Formed when Morrissey fantasied about Margaret on that guillotine, The Flatmates are still regarded as bastions of
mid-80s Britpop, an upbeat, idiosyncratic alternative to the unrelenting miserablism of many of their contemporaries. The group joined Husker Du and Elvis Costello at Glastonbury 1987, released a steady stream of well-received EPs and singles and taped live sessions with legendary BBC-1 radio personality John Peel before calling it a day in March of 1989. Former guitarist Martin Whitehead's view fondly remembers the band as "geeky outsiders, just ploughing their own furrow." Despite the group's meagre commercial success and short lifetime, that furrow proved to be a fertile one, and ideal for nurturing the kind of timeless pop for which the Flatmates are still known and loved.
"I find it quite a pleasing irony that The Flatmates have weathered the years better than many of their contemporaries," Whitehead says. "I listen to a lot of our stuff now, 18 or 19 years after the early songs were written, and it really hasn't aged that badly. We used to get stick for failing to express the rage of living in Thatcher's Britain, or not pushing back the boundaries of sonic experimentation. I think it's because we didn't do those very things that our music hasn't dated. There was no blueprint or masterplan to what we did. We simply played what we thought were good popsongs, that came from inside us, in a style that we enjoyed."

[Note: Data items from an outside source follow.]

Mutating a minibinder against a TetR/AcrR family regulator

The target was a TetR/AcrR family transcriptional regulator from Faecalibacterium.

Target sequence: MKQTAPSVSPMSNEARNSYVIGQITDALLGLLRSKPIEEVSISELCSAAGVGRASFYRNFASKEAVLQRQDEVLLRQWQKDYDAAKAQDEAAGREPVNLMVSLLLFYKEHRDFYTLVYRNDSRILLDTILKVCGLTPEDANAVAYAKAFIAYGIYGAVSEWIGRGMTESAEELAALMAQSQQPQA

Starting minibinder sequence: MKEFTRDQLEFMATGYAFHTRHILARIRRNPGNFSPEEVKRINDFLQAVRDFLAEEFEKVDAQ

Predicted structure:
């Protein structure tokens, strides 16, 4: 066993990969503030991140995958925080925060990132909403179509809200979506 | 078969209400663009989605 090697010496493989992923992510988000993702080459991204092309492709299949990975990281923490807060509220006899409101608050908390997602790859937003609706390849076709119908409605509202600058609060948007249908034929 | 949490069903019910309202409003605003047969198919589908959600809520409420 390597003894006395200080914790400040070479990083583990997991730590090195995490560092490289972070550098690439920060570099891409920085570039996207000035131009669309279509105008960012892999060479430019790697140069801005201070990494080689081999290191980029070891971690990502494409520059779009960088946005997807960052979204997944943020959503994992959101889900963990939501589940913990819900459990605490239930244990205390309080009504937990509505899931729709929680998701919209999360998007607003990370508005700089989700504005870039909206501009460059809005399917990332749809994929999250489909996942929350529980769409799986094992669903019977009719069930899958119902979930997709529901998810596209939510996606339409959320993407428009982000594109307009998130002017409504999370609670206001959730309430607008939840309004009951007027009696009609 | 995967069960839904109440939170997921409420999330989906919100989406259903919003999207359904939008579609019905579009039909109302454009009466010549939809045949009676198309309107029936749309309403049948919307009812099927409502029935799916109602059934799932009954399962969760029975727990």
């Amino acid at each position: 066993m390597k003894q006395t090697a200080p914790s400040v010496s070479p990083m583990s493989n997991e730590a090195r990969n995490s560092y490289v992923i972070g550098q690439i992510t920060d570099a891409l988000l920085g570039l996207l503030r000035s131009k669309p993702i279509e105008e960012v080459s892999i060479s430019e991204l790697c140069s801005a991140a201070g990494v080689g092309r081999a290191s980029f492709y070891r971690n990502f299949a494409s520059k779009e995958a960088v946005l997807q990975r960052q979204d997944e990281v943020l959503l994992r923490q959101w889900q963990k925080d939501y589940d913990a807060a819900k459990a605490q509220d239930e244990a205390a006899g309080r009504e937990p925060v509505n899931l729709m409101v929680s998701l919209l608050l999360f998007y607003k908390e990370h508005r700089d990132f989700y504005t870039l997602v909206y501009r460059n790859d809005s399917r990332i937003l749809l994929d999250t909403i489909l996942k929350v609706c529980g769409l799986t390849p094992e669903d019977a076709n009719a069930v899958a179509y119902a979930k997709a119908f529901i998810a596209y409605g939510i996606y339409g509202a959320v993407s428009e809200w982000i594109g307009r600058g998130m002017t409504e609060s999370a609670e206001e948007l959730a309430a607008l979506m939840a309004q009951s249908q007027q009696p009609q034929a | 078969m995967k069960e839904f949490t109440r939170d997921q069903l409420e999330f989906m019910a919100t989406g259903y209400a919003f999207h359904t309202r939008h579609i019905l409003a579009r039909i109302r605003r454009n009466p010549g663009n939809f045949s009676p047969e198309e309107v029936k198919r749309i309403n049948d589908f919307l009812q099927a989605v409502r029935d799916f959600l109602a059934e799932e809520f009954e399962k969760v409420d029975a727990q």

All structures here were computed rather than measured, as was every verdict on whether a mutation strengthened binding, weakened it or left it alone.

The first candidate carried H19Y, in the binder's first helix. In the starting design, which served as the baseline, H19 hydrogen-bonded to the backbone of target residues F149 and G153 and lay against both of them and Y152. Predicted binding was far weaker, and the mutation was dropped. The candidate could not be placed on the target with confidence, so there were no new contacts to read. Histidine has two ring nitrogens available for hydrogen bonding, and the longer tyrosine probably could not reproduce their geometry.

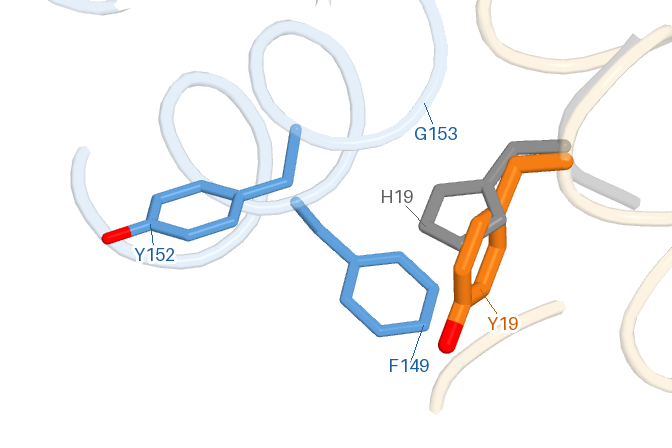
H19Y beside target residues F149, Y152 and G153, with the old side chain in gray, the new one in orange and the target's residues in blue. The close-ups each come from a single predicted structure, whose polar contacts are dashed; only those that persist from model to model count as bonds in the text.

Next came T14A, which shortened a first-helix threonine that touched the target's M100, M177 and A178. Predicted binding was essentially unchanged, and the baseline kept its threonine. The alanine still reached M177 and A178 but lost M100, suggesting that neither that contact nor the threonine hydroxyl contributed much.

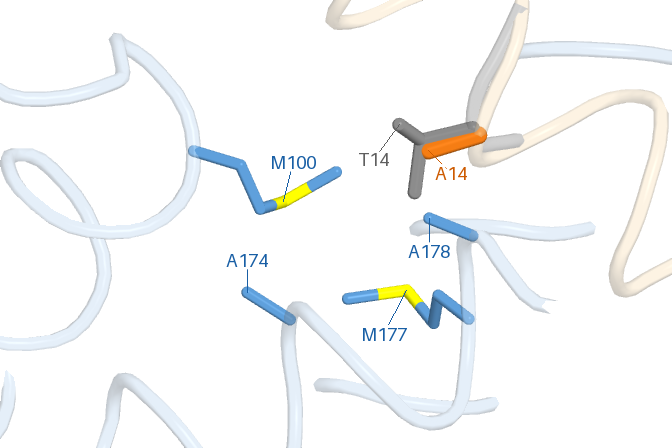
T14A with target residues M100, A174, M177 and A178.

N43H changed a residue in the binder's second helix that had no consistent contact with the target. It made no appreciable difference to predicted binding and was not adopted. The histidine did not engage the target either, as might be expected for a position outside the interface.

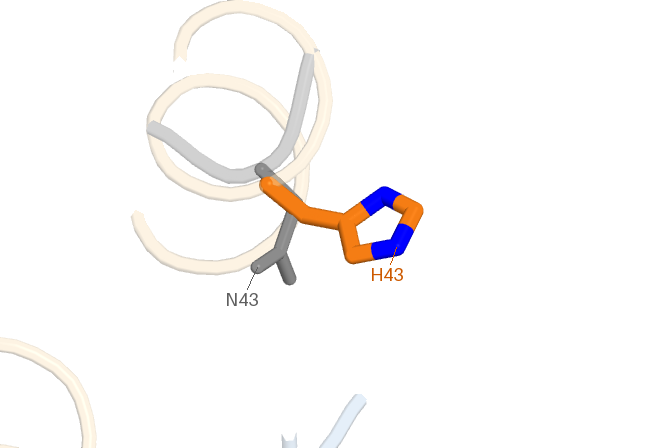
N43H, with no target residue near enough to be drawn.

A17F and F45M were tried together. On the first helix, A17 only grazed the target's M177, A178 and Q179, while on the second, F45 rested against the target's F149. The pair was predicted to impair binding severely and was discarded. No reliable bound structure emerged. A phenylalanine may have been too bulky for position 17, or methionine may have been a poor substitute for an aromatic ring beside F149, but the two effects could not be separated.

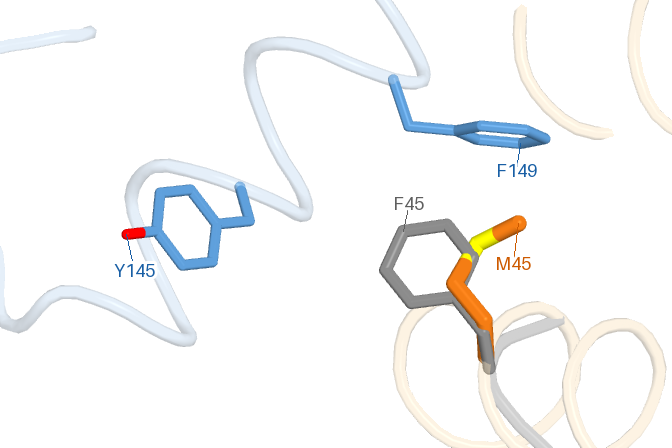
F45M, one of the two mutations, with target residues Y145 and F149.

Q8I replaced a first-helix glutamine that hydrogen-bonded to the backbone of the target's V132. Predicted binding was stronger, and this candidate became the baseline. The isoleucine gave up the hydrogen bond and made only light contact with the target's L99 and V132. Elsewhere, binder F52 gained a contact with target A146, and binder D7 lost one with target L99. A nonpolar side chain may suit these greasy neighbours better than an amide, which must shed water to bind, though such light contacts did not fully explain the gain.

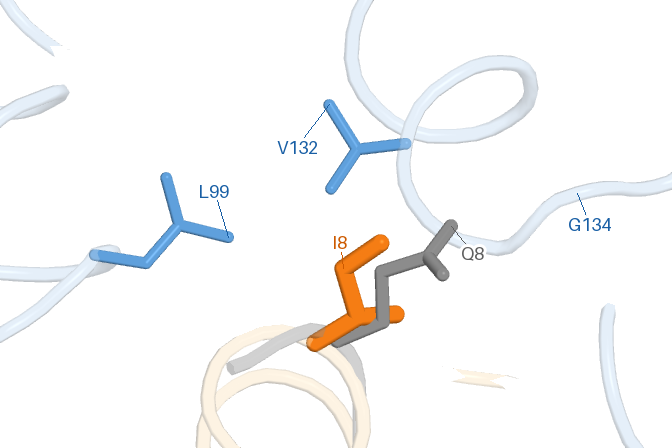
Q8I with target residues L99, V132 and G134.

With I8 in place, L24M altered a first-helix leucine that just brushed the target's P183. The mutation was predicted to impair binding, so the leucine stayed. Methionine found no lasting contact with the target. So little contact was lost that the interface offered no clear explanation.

Written and recorded between July 1986 and November 1989, the songs on Love and Death were originally intended for release on an LP for London Records-- a project that, sadly, never materialized. But with such a strong resurgence of interest in the Flatmates as of late, there's hardly a better time to introduce them to the legions of new fans this collection is bound to attract. Whitehead welcomes them warmly: "It just makes it all the better that people still get off on what we wrote and recorded back then!"